I will use these genes as candidates to explore the hypothesis that reduced nuclear TDP-43 results in altered RNA splicing causing exon skipping. To do this, immunolabelled neurones with and without nuclear TDP-43 expression will be isolated by laser capture microdissection. Two-step linear amplification of RNA followed by quantitative PCR will be used to compare the proportion of spliced and unspliced transcripts. In addition, a TDP-43 knockdown model will be generated in the NSC34 cell line using a lentiviral vector. RNA splicing will be compared with NSC34 cells with normal TDP-43 expression.
Positive findings from this component of the study will determine whether a change in subcellular TDP-43 localisation has demonstrable functional consequences. Whether this has pathogenic significance depends on which genes are affected. Whilst three genes are included with possible implications for MND, a wider survey of aberrant splicing would also be informative.
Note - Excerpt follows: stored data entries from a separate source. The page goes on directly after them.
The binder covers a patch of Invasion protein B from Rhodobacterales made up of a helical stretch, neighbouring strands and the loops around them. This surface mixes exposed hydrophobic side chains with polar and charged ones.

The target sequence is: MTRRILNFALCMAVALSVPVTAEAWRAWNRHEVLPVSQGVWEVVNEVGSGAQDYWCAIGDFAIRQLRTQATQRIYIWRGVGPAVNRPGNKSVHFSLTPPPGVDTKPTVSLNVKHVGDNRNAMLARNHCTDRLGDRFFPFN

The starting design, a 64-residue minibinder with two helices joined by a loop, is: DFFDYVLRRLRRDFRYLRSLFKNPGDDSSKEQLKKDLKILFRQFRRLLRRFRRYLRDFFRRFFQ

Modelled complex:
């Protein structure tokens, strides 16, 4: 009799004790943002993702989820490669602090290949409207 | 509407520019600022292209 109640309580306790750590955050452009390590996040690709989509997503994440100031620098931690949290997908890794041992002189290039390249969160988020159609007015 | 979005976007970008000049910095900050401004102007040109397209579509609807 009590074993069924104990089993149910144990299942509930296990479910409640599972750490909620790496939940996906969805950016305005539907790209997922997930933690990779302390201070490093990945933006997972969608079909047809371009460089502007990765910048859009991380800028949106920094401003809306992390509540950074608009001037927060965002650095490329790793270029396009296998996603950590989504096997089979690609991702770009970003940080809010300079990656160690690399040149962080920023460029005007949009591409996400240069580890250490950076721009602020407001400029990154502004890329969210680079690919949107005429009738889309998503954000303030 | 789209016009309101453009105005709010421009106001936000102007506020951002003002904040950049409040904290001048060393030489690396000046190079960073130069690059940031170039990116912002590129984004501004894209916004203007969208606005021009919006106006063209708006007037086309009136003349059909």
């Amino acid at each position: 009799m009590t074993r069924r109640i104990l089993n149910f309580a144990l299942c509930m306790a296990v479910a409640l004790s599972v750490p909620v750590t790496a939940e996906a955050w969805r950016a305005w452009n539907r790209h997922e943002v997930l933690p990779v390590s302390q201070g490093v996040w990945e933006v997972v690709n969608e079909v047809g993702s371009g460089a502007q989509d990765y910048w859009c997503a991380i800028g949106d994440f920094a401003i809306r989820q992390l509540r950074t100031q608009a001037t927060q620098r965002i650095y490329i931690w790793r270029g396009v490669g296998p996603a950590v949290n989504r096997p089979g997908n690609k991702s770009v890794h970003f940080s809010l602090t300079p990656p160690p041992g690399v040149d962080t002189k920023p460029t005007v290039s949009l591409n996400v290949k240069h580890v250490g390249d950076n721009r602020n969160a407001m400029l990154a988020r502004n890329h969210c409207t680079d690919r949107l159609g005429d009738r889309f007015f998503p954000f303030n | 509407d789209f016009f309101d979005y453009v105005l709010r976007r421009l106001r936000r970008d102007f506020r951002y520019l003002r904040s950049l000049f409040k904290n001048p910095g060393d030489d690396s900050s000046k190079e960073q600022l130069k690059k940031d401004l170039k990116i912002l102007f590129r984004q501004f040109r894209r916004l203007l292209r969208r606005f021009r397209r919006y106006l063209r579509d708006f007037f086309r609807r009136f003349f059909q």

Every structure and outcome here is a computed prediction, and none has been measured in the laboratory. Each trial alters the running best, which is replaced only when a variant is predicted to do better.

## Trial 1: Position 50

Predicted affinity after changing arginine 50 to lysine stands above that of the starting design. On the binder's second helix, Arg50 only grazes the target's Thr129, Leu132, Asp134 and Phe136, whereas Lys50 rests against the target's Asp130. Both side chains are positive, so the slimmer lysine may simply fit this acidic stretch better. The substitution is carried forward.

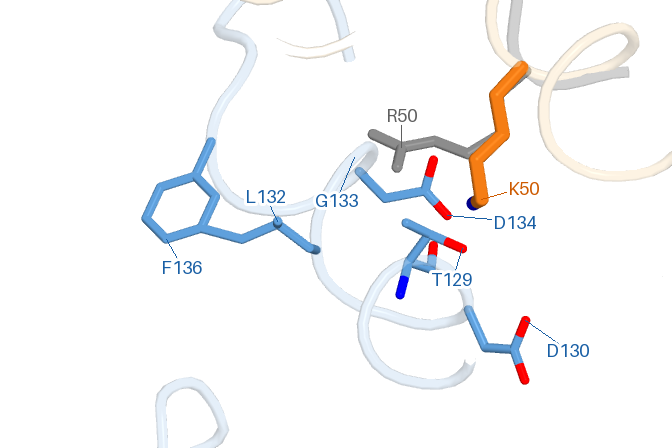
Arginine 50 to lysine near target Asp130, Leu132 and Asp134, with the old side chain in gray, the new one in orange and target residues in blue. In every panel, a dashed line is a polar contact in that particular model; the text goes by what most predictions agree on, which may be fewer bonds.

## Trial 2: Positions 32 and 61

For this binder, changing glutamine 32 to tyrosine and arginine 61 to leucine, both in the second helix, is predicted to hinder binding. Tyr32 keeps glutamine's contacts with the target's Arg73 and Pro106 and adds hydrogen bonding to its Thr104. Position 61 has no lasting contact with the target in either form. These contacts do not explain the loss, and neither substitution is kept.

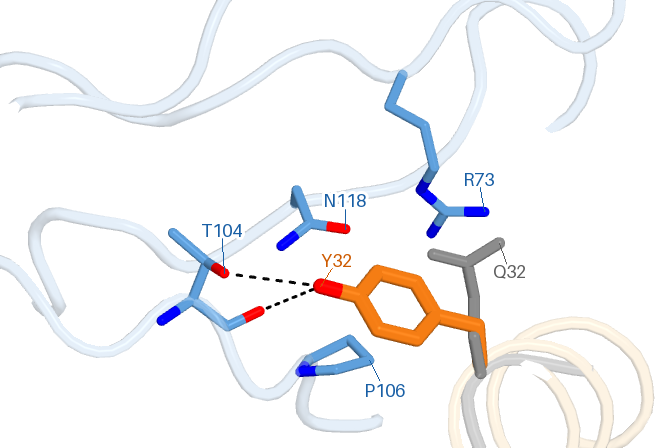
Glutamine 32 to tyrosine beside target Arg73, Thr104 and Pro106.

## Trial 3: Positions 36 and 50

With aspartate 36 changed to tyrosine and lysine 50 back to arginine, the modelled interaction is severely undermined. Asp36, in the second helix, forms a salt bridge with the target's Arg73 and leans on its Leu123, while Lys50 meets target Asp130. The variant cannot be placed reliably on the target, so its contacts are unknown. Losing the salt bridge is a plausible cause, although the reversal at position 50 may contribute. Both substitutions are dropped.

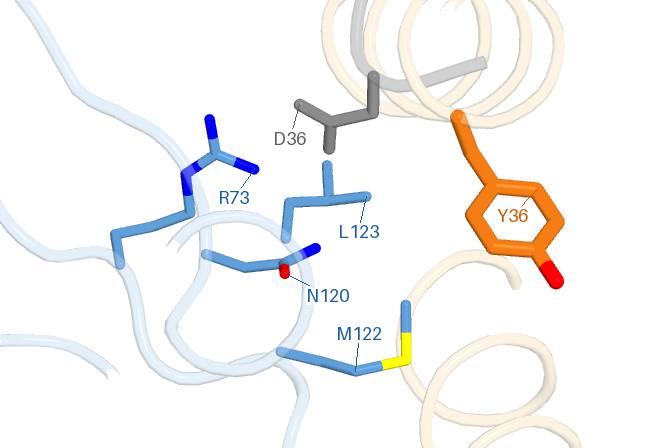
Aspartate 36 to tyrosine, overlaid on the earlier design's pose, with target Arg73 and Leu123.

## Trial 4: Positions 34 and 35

In the second phase I will use Affymetrix GeneChips to investigate gene expression and splicing across the genome using the same comparison of neurones and cell lines with normal and abnormal nuclear TDP-43. This second component will generate additional molecular candidates of potential importance in MND. There is evidence that TDP-43 is less important in SOD1-related familial MND. The host laboratory has autopsy material from SOD1 patients, and transfected cell lines, which will allow me to include this material as an additional comparison group in both phases.
The project will enable me to acquire first hand knowledge of these modern techniques for investigating human nervous system disease with applicability across the neurodegenerative disorders.